赵小满像一尊失去温度的雕像,蜷缩在窝棚最深的阴影里,只有偶尔眨动的眼睛,证明她还是个活物。她全身的感官都拉伸到了极致,捕捉着黑暗中任何一丝不谐。石斧冰冷的触感从掌心传来,是唯一的慰藉和力量来源。
时间在死寂中缓慢爬行。
就在她几乎要以为今夜又将虚度时——
远处,极其细微的、脚踩在碎石上的窸窣声,顺着风飘了过来。
来了!
她的心脏猛地一缩,随即以一种近乎残酷的冷静,压下了所有波动。身体绷紧,如同蓄势待发的弓。

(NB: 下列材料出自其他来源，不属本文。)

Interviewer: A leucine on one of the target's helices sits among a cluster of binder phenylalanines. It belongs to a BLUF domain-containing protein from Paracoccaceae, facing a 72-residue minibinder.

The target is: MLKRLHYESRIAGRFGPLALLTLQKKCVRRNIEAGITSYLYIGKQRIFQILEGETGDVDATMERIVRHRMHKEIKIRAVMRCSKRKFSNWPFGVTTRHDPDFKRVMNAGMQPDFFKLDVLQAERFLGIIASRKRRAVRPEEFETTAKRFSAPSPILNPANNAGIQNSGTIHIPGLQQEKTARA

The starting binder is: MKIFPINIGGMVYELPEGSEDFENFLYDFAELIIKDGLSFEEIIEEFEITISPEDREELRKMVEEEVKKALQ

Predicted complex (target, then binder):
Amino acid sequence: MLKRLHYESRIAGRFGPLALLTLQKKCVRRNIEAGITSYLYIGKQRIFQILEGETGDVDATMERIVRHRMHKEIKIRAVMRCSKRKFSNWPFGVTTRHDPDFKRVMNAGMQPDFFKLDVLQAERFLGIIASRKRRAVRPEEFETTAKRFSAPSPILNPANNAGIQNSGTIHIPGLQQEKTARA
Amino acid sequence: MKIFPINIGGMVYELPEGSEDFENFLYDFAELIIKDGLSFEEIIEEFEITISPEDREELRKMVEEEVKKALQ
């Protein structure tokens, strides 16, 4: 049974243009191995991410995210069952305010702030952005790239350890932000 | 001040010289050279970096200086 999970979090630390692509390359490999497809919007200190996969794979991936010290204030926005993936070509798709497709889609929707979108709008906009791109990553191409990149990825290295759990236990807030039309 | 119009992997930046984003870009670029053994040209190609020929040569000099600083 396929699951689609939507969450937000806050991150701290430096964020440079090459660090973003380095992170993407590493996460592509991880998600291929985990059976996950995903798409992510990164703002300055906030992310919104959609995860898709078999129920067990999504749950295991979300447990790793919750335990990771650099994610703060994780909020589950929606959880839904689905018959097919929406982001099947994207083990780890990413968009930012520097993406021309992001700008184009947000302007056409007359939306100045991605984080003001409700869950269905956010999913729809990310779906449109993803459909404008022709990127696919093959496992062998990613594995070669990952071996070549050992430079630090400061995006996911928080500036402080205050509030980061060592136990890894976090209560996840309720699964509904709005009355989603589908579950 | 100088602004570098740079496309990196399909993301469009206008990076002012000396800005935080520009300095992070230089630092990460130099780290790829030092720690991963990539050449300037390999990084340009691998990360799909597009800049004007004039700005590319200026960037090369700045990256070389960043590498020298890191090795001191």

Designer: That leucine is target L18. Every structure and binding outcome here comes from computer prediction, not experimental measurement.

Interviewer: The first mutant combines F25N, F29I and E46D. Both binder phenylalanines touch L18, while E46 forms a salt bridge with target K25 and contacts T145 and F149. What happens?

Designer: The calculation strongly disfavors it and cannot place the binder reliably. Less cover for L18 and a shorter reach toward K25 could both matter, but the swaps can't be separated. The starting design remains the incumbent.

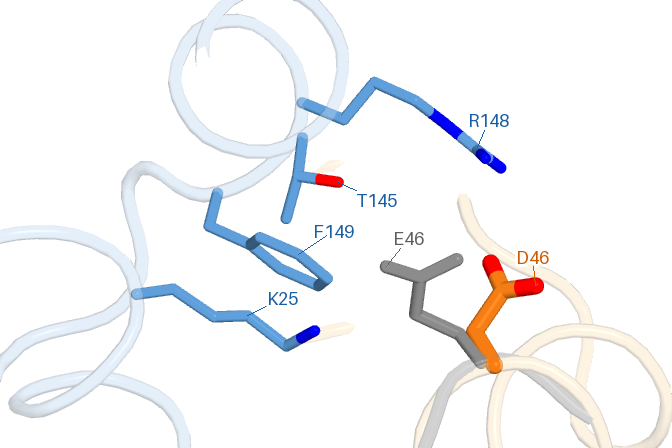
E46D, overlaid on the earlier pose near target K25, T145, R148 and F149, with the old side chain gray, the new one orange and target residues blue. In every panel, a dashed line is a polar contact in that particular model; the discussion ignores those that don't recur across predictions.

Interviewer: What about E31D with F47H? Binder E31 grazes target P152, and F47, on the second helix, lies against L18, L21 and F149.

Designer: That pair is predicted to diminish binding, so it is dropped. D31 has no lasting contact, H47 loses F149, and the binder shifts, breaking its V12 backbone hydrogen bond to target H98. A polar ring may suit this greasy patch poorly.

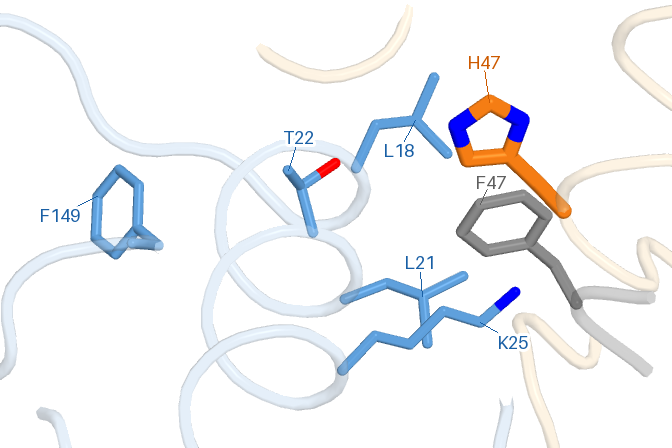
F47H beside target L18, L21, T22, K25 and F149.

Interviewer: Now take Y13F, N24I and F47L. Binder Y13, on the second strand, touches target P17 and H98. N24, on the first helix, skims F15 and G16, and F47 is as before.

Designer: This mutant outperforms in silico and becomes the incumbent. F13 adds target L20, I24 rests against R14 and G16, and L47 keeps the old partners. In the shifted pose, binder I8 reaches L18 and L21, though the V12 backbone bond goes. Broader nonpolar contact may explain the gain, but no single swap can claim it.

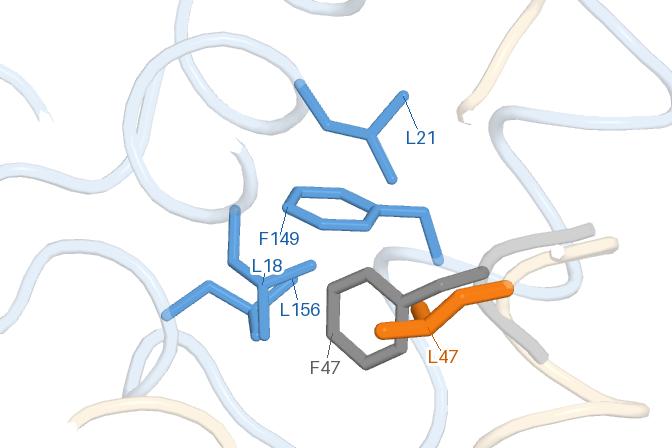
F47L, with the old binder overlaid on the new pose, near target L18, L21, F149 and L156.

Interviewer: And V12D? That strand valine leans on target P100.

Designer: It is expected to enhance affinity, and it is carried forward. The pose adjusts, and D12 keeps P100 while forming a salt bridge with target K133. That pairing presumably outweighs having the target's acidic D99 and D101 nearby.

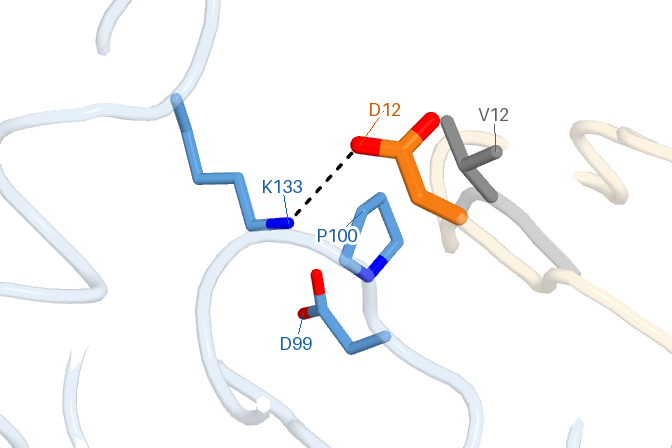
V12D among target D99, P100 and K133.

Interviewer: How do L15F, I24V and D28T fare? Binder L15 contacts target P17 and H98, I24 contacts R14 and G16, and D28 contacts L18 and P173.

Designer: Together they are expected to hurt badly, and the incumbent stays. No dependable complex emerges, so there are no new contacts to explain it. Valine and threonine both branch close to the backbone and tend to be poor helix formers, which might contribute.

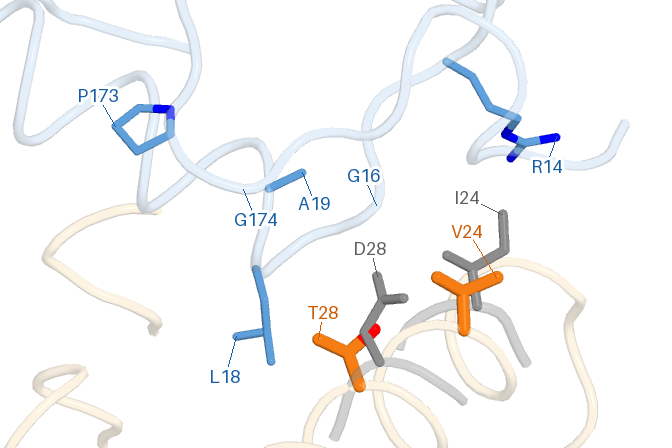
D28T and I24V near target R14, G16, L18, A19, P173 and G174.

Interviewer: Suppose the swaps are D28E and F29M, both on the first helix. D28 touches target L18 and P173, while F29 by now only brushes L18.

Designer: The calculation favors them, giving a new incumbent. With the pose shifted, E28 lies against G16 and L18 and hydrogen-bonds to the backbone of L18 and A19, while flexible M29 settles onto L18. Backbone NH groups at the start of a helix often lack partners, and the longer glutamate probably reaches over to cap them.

两个模糊的黑影,鬼鬼祟祟地从屯子方向摸来,走走停停,不时紧张地张望。正是瘸着腿的赵金宝和一脸跃跃欲试的赵银宝。
“哥,你看,没事!那死丫头肯定睡死了!”赵银宝压低声音,透着兴奋,他一眼就看到了扔在池边的那把属于自己的旧镐头。
赵金宝瘸着腿,心里总有些不安,但贪婪和怨恨压倒了一切。他啐了一口:“妈的,昨晚便宜她了!今晚非把她这破池子底都掀了不可!看她明天哭都没地方哭!”
“对!掀个底朝天!”赵银宝附和着,立功心切,脚下步子加快,想着拿回镐头再好好表现一番,几乎是小跑着冲向水池方向,把行动不便的赵金宝落在了后面几步。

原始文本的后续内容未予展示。